Physiological Characteristics of Phagosomes from Nramp1 Wild-type (Nramp1^{+ /+}) and Nramp1^{− /−} Mice

		Nramp1 +/+		Nramp1 −/−
Buffering power* (mmol/pH/liter)		18 ± 2		16 ± 4
H+ consumption by ROI‡ (ΔpHp)		0.2 ± 0.05		0.3 ± 0.1
Net H+ efflux§ (pH/min)		0.2 ± 0.03		0.2 ± 0.02
Counterion conductance‖ (ΔpHp)		0.3 ± 0.03		0.2 ± 0.04

^* Macrophages from wild-type and Nramp1 ^−/− mice that had internalized live M. bovis were pulsed with small aliquots of NH₄Cl (1–2 mM). The change in pH_p resulting from entry and protonation of NH₃ was used to compute the buffering power, which was compared in the 6.5– 6.8 range in both cell types.  

^‡ Macrophages from both strains that had internalized live M. bovis were treated with the flavoprotein inhibitor diphenylene iodonium (3 μM), and steady state pH_p was reached. Results are expressed as pH_p after addition minus pH_p before addition.  
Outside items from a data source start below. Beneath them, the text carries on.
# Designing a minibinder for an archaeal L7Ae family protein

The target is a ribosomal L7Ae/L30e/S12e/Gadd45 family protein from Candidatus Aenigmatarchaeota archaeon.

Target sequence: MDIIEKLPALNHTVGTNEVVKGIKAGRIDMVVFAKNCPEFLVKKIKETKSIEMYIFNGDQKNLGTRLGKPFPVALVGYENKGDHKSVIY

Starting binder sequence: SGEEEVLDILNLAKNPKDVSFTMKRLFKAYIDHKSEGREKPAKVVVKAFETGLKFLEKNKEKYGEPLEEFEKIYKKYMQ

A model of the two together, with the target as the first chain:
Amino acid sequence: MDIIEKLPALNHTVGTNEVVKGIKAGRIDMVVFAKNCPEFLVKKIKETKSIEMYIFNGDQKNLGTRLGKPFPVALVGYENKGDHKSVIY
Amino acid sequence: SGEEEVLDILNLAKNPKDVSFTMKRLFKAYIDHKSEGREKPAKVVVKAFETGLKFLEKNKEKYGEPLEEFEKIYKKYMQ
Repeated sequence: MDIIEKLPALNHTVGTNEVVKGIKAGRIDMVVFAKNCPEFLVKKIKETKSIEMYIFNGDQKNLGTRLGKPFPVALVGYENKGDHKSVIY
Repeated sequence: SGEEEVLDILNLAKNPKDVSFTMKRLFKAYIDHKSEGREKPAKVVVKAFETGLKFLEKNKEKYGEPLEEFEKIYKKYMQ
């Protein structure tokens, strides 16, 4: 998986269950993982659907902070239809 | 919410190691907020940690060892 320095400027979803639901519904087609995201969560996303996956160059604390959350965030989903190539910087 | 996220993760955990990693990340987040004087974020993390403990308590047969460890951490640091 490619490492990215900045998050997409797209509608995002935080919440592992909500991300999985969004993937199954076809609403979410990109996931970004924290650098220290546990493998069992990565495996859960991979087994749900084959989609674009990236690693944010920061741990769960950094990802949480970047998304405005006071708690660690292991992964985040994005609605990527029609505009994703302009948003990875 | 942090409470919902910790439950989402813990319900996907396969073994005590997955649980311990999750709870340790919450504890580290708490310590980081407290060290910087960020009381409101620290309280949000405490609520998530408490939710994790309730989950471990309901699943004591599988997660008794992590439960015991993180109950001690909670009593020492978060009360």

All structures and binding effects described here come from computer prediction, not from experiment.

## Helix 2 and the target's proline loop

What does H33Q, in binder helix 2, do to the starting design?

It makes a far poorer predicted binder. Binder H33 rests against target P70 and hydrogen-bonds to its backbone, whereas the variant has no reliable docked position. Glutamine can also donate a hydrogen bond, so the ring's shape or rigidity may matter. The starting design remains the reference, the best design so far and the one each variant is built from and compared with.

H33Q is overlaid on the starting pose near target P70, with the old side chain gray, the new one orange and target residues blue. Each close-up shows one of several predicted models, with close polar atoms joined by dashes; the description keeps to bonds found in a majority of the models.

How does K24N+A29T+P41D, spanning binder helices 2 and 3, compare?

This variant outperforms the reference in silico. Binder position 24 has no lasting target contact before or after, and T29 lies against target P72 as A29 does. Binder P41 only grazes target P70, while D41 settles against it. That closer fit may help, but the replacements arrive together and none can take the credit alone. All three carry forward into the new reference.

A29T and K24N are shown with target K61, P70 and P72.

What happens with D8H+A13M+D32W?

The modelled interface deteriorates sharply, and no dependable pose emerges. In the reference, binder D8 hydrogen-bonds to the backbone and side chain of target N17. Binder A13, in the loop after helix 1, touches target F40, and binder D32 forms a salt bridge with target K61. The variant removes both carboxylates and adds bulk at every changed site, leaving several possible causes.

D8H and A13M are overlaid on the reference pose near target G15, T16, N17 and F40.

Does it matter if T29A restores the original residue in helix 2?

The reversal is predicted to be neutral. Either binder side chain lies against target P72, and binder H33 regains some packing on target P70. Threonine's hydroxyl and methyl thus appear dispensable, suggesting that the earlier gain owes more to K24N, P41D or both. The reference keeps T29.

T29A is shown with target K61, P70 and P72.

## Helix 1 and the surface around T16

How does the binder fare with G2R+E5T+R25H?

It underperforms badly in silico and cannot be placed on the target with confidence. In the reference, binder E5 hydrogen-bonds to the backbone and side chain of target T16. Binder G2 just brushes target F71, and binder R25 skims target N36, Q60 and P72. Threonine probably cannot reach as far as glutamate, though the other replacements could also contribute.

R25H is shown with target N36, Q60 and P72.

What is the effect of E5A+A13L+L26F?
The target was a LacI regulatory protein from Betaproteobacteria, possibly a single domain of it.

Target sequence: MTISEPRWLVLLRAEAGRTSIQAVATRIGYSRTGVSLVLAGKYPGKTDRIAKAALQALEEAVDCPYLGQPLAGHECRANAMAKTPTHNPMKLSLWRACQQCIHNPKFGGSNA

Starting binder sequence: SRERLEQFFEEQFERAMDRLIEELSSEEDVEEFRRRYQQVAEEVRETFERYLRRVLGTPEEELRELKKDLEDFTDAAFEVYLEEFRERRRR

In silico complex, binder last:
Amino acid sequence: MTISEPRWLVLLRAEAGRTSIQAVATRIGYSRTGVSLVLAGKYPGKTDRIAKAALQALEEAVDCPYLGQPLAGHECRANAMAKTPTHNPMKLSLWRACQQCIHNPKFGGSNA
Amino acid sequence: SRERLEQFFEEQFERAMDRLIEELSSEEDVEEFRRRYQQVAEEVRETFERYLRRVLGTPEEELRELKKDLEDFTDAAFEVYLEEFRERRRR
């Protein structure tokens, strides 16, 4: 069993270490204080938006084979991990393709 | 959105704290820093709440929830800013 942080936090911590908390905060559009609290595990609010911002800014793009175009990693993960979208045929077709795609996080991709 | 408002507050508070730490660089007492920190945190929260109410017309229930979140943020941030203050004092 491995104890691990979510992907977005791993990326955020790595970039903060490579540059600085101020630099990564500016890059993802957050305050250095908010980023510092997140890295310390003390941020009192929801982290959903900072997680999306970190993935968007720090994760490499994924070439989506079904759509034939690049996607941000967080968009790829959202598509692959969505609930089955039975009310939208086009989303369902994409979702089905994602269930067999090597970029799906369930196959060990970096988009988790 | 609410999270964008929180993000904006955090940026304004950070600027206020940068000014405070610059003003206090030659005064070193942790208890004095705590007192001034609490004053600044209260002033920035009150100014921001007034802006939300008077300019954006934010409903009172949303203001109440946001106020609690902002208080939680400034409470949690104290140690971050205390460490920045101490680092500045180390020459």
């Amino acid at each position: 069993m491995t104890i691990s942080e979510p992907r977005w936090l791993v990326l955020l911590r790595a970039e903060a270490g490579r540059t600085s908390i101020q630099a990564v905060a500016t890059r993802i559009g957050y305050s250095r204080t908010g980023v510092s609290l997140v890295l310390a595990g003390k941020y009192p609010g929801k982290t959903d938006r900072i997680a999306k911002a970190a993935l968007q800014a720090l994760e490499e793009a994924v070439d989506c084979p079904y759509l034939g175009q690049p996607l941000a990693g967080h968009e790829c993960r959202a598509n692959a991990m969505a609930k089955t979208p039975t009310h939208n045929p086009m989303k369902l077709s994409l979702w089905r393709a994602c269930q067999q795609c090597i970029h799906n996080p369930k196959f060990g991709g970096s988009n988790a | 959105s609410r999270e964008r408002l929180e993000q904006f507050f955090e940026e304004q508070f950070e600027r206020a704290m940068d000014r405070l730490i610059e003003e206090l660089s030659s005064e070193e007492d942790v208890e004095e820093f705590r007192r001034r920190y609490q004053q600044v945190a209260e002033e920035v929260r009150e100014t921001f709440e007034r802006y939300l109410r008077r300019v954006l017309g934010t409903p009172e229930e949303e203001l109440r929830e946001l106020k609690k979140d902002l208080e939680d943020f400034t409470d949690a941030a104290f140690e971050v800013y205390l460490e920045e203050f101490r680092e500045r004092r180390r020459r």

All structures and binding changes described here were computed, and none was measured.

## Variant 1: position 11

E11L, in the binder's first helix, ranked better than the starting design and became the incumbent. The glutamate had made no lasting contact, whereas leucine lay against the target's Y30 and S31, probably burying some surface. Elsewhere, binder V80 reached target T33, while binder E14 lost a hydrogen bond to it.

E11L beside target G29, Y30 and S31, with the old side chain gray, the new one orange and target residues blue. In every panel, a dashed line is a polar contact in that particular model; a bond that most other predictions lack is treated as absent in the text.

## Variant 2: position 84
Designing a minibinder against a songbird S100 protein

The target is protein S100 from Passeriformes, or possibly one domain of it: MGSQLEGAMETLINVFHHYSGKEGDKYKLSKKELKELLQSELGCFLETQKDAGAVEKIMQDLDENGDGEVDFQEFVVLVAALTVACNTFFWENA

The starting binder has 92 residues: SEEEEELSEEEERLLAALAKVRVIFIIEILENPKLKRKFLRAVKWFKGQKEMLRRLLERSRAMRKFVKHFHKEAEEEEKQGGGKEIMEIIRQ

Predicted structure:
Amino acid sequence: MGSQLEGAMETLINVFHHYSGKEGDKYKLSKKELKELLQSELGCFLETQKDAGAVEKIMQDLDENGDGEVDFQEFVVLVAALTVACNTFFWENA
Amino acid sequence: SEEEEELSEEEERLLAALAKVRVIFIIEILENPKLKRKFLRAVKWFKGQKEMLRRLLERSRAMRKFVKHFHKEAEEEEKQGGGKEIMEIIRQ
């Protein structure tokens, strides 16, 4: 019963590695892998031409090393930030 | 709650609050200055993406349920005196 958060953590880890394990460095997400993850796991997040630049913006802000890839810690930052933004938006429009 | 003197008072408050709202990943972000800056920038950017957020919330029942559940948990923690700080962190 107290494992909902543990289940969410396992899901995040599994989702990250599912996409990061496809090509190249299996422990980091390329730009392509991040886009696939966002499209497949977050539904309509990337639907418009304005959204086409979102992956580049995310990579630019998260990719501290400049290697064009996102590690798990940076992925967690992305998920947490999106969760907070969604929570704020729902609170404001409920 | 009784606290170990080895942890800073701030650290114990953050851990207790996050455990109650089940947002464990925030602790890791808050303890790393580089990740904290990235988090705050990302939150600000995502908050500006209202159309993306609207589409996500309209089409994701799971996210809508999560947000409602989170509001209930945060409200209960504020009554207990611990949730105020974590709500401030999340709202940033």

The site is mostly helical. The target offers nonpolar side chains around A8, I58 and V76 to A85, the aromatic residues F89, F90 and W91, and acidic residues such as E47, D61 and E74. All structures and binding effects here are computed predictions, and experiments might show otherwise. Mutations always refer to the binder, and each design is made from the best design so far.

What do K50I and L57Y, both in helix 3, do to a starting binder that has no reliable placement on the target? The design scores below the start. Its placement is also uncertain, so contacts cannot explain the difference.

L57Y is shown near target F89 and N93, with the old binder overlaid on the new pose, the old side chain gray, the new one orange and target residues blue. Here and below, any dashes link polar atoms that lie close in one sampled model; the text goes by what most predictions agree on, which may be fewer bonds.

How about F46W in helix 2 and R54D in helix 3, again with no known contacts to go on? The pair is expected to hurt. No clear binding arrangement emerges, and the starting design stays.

^§ Net phagosomal H⁺ efflux was induced in macrophages from wild-type and Nramp1 ^−/− mice that had internalized live M. bovis by addition of concanamycin (100 nM). Because the buffering power of both types of phagosomes is similar, the fluxes are expressed as the rates of change of pH per unit time, and were made at comparable pH_p.  

^‖ Cells from both strains were allowed to internalize live M. bovis in a K⁺-rich medium. After steady state pH_p was reached, cells were treated with valinomycin (10 μM), a conductive K⁺ ionophore. Results are expressed as pH_p after addition minus pH_p before addition.